(GIVEN RECORDS begins)
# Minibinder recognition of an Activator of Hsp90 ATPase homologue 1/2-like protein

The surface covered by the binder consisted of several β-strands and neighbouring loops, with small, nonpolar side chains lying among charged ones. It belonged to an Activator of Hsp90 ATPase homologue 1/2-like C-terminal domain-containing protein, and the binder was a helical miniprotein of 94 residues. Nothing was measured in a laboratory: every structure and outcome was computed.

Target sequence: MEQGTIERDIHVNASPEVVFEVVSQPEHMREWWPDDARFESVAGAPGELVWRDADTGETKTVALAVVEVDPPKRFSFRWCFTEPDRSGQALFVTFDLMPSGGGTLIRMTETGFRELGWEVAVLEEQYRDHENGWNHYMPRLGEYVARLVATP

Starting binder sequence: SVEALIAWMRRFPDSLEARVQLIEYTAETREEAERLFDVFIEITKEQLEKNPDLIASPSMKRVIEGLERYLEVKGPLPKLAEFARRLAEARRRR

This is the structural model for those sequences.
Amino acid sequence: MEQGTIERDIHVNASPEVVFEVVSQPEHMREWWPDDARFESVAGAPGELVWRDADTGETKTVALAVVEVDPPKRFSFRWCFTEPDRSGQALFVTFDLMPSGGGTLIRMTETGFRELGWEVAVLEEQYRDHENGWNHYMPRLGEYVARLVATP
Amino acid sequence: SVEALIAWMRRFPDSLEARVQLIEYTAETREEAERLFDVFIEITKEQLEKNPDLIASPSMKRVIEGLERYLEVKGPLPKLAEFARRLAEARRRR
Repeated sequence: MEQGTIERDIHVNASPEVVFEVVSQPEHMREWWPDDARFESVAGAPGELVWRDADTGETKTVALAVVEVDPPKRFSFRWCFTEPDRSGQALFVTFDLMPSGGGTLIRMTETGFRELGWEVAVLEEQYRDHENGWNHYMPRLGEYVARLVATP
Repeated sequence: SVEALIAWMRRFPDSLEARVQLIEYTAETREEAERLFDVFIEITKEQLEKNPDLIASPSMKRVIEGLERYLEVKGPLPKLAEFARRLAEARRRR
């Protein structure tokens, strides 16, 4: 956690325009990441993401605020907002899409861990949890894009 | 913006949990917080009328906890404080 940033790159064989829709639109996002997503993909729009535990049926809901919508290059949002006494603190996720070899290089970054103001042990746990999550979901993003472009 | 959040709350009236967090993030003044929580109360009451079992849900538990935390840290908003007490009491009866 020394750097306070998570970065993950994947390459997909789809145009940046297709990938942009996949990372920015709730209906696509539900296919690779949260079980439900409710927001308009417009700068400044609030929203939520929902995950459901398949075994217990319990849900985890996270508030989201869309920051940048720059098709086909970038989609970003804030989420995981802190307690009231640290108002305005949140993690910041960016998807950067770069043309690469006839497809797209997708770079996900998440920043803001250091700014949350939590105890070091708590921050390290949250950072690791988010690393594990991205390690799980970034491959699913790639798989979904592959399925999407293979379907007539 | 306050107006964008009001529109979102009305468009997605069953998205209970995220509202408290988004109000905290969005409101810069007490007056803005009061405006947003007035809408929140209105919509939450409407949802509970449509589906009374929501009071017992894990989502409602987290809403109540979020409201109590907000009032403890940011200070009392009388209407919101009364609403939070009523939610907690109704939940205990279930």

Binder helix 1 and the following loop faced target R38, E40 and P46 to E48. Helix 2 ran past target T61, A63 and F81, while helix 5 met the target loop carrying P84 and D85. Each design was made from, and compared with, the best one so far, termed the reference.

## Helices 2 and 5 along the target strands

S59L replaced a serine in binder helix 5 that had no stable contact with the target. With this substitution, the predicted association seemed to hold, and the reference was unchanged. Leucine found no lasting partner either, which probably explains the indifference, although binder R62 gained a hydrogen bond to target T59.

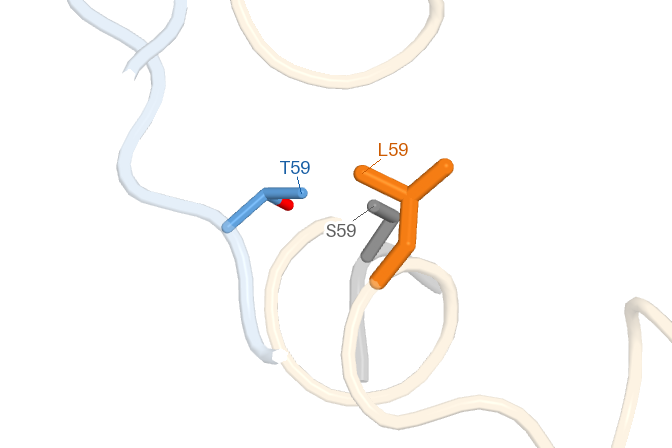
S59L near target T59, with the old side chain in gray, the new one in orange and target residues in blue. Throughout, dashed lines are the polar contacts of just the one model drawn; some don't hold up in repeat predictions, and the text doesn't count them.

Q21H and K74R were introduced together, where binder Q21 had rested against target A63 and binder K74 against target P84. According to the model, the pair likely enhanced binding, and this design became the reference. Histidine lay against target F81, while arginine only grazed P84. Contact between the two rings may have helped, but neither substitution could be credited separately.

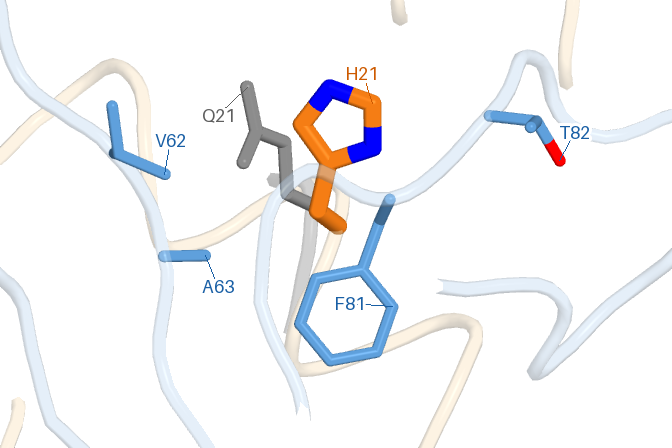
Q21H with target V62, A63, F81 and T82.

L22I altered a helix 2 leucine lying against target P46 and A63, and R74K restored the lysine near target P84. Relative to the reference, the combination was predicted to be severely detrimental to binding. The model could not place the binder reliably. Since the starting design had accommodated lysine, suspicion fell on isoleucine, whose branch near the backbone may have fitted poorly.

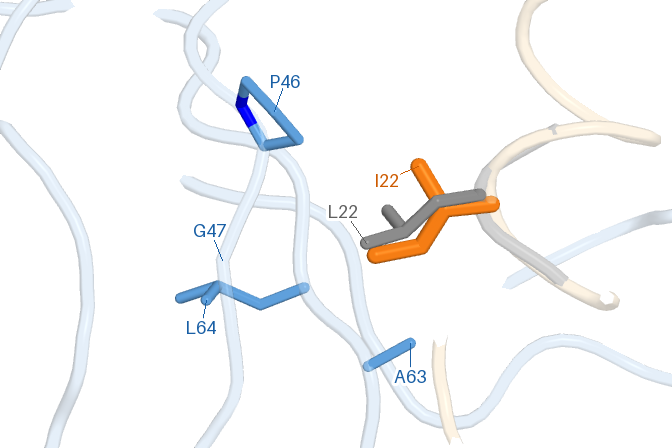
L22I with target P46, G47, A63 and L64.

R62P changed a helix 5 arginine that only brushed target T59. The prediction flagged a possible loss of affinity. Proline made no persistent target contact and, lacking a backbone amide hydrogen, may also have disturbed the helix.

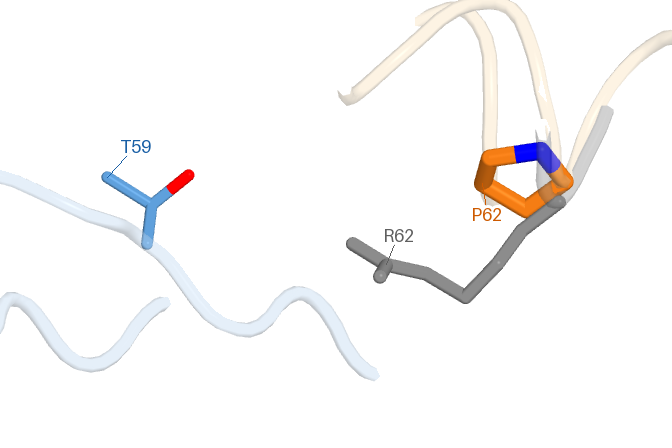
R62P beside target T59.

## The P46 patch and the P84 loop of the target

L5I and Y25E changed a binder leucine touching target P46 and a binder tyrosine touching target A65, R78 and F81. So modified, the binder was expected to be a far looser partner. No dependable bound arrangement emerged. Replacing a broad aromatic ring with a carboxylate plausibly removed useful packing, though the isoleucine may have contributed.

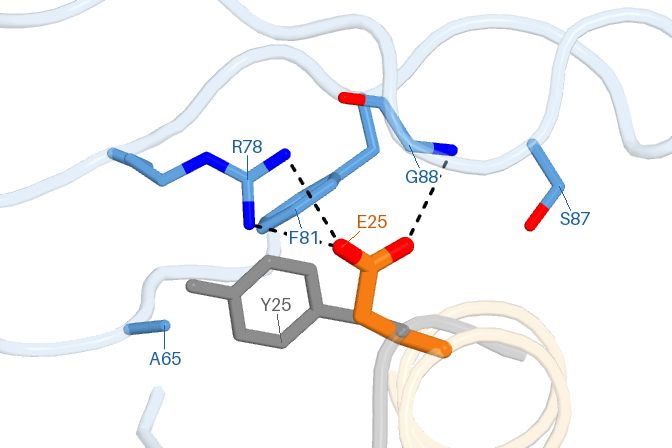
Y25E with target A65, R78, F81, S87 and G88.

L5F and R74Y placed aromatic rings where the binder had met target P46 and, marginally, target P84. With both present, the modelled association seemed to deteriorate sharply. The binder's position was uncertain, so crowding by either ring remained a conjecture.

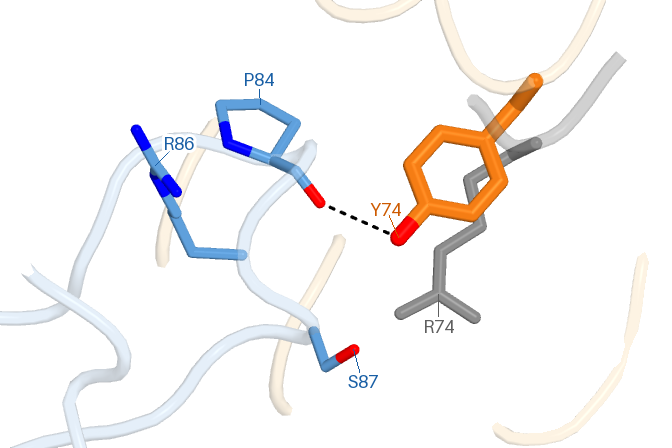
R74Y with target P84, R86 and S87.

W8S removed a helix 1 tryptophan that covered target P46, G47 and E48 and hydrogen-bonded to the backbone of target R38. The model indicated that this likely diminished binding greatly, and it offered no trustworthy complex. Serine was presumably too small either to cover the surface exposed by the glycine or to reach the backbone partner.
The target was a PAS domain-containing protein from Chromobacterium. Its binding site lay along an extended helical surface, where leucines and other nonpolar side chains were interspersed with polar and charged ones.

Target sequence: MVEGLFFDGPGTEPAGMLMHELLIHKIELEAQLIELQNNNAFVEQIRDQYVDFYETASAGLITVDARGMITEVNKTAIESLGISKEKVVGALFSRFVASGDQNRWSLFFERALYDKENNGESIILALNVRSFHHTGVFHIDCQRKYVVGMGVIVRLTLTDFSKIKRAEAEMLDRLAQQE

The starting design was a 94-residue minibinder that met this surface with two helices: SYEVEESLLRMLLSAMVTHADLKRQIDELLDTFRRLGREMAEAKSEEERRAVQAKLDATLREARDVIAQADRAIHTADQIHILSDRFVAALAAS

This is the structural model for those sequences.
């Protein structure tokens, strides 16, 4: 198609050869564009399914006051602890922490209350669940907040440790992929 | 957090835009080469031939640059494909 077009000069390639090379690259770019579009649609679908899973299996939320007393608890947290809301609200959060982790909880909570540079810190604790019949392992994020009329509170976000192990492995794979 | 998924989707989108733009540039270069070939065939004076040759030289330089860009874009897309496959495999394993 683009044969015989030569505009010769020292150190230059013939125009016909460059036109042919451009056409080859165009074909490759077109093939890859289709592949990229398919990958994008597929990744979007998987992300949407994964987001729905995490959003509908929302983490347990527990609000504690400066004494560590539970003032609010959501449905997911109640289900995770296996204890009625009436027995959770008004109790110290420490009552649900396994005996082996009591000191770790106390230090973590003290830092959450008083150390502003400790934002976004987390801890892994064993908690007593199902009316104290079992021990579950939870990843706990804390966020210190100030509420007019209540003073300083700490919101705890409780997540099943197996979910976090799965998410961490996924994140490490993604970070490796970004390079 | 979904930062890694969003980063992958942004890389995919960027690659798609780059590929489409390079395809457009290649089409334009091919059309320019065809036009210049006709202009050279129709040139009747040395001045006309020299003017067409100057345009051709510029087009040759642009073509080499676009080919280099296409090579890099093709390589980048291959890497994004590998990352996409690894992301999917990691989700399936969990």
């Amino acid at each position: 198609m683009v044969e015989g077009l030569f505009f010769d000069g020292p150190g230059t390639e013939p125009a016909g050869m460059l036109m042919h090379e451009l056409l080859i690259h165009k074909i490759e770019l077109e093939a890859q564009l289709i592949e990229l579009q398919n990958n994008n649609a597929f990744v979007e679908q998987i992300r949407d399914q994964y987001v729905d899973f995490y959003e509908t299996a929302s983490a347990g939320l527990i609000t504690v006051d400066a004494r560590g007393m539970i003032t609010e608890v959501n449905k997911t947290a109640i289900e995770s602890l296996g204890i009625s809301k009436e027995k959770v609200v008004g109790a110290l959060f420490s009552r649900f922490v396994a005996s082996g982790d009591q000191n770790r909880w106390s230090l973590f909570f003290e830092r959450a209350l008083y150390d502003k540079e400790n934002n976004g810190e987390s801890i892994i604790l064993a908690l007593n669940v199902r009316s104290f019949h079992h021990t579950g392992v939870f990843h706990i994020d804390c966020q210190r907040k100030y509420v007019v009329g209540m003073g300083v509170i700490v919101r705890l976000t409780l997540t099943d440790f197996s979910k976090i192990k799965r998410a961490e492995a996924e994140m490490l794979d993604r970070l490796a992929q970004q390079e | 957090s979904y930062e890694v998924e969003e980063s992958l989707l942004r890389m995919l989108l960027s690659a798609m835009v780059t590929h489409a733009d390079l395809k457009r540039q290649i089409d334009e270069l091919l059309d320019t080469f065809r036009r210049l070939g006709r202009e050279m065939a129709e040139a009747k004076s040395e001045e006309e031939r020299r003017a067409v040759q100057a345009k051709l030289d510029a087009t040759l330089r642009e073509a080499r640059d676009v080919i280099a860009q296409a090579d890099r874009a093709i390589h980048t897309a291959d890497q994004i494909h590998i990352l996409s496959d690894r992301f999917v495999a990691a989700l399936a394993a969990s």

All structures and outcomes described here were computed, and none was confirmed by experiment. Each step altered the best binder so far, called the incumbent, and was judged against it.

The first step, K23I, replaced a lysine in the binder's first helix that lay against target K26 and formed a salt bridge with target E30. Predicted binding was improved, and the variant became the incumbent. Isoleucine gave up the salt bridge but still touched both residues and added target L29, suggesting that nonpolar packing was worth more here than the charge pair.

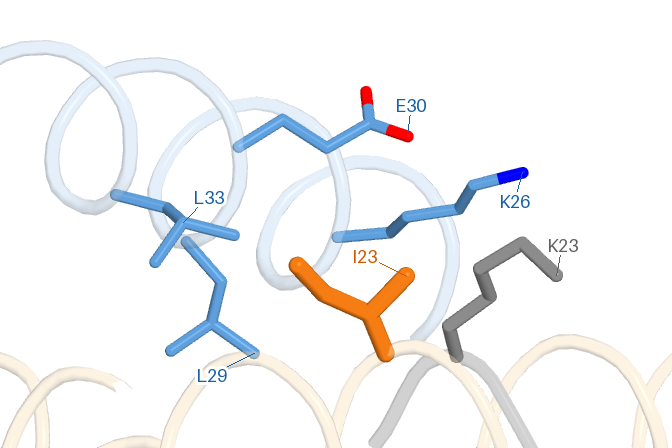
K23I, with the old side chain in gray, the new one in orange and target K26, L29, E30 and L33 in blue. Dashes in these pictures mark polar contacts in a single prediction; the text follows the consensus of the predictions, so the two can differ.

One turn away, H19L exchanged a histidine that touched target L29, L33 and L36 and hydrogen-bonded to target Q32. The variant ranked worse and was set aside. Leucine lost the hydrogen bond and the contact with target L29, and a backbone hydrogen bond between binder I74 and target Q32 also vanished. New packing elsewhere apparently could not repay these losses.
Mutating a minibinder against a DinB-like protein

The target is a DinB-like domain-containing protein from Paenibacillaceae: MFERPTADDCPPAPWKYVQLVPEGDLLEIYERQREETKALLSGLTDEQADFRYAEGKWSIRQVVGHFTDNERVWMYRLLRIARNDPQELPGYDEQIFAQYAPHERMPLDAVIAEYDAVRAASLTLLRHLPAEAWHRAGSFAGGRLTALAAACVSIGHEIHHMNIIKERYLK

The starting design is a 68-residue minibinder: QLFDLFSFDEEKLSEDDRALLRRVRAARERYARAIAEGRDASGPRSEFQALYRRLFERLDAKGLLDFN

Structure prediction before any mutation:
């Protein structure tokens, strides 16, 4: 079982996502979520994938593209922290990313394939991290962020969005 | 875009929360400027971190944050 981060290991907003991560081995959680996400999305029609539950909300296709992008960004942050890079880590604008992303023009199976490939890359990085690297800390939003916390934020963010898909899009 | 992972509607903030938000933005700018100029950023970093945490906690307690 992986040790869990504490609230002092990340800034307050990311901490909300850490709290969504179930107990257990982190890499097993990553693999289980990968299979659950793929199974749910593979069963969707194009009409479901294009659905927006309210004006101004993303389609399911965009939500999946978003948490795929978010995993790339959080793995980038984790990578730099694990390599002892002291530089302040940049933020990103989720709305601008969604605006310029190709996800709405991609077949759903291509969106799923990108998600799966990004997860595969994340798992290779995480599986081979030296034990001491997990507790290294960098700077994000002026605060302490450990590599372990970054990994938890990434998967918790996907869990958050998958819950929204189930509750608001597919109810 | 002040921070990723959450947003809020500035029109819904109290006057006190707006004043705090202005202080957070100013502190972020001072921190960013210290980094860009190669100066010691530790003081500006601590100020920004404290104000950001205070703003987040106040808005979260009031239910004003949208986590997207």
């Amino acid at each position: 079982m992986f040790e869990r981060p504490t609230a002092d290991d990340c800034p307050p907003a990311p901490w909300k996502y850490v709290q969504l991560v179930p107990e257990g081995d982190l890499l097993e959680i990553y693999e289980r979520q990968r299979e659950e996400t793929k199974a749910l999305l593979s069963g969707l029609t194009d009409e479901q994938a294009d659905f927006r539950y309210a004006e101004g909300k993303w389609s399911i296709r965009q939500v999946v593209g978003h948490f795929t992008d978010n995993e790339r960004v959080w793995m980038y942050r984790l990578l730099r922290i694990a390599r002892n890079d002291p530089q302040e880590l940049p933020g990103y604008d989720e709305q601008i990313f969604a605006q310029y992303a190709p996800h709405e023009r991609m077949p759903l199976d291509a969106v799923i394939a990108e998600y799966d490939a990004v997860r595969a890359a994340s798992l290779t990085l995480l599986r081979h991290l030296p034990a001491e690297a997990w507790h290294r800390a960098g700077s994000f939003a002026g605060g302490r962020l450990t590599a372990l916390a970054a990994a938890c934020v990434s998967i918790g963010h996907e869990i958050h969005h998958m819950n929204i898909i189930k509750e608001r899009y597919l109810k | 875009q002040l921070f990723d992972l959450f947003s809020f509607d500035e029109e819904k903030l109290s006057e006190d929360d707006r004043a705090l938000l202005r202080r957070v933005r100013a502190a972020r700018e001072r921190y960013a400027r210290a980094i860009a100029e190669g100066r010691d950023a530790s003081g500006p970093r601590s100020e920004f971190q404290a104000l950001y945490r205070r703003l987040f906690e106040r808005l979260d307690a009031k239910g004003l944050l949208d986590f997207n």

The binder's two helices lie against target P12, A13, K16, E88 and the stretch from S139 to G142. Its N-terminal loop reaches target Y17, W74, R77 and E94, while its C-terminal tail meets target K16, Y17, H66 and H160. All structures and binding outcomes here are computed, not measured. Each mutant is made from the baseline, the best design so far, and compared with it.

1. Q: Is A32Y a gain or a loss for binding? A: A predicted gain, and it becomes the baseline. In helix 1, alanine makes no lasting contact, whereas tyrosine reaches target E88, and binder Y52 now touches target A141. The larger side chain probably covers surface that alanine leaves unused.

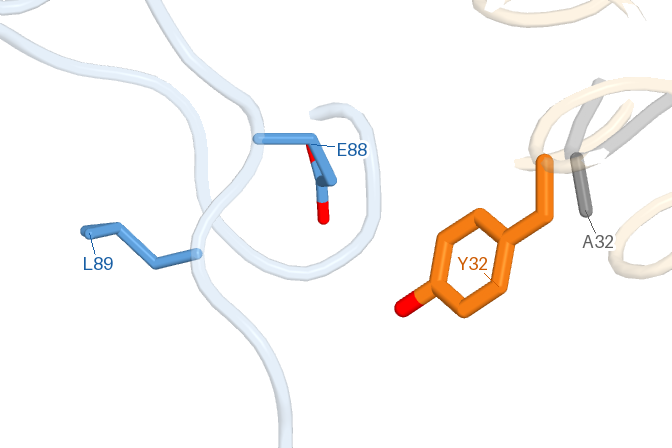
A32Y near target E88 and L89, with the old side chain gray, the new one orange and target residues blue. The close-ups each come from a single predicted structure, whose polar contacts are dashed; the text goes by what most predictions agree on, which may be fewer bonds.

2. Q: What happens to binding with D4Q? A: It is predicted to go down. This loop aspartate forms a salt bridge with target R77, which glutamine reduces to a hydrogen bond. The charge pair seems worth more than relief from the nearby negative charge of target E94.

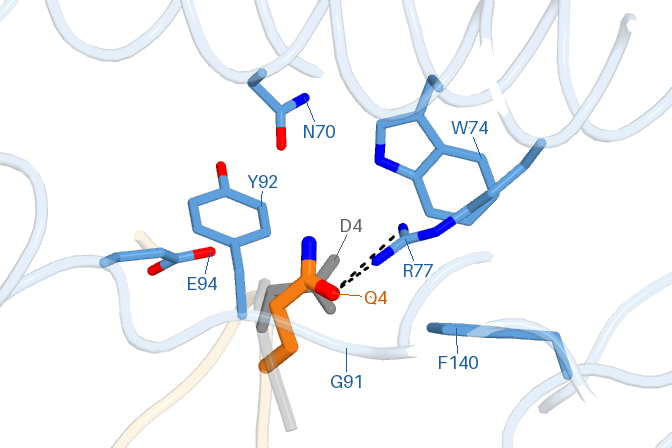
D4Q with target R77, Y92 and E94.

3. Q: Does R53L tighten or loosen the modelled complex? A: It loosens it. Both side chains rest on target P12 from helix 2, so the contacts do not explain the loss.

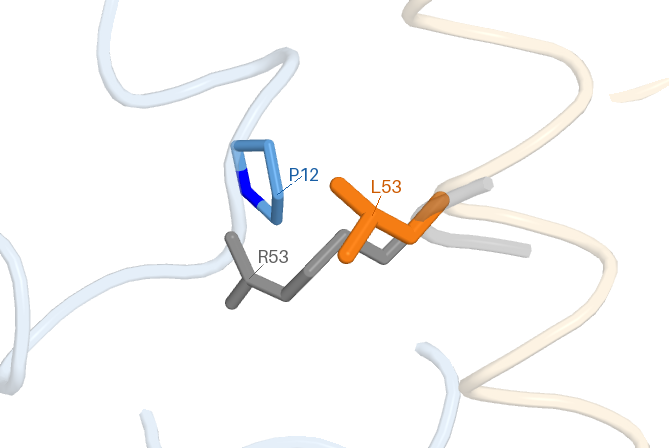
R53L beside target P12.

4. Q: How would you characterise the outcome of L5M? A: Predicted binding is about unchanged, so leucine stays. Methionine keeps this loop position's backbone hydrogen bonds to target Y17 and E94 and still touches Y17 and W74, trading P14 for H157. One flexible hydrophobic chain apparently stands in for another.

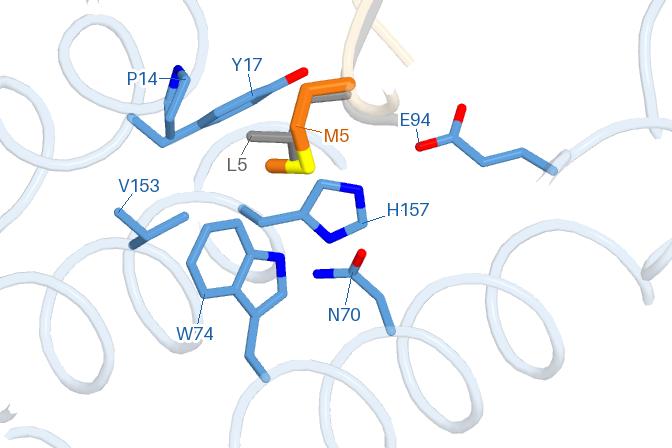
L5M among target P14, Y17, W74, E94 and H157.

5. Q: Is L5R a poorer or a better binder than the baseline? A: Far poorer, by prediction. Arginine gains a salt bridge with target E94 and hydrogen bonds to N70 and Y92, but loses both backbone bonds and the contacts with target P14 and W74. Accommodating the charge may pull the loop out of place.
(GIVEN RECORDS ends)
# [YOUR ASSIGNMENT]
Pick out the lines above containing the word "Repeated", then copy them.

# [TASK OUTPUT]
Repeated sequence: MEQGTIERDIHVNASPEVVFEVVSQPEHMREWWPDDARFESVAGAPGELVWRDADTGETKTVALAVVEVDPPKRFSFRWCFTEPDRSGQALFVTFDLMPSGGGTLIRMTETGFRELGWEVAVLEEQYRDHENGWNHYMPRLGEYVARLVATP
Repeated sequence: SVEALIAWMRRFPDSLEARVQLIEYTAETREEAERLFDVFIEITKEQLEKNPDLIASPSMKRVIEGLERYLEVKGPLPKLAEFARRLAEARRRR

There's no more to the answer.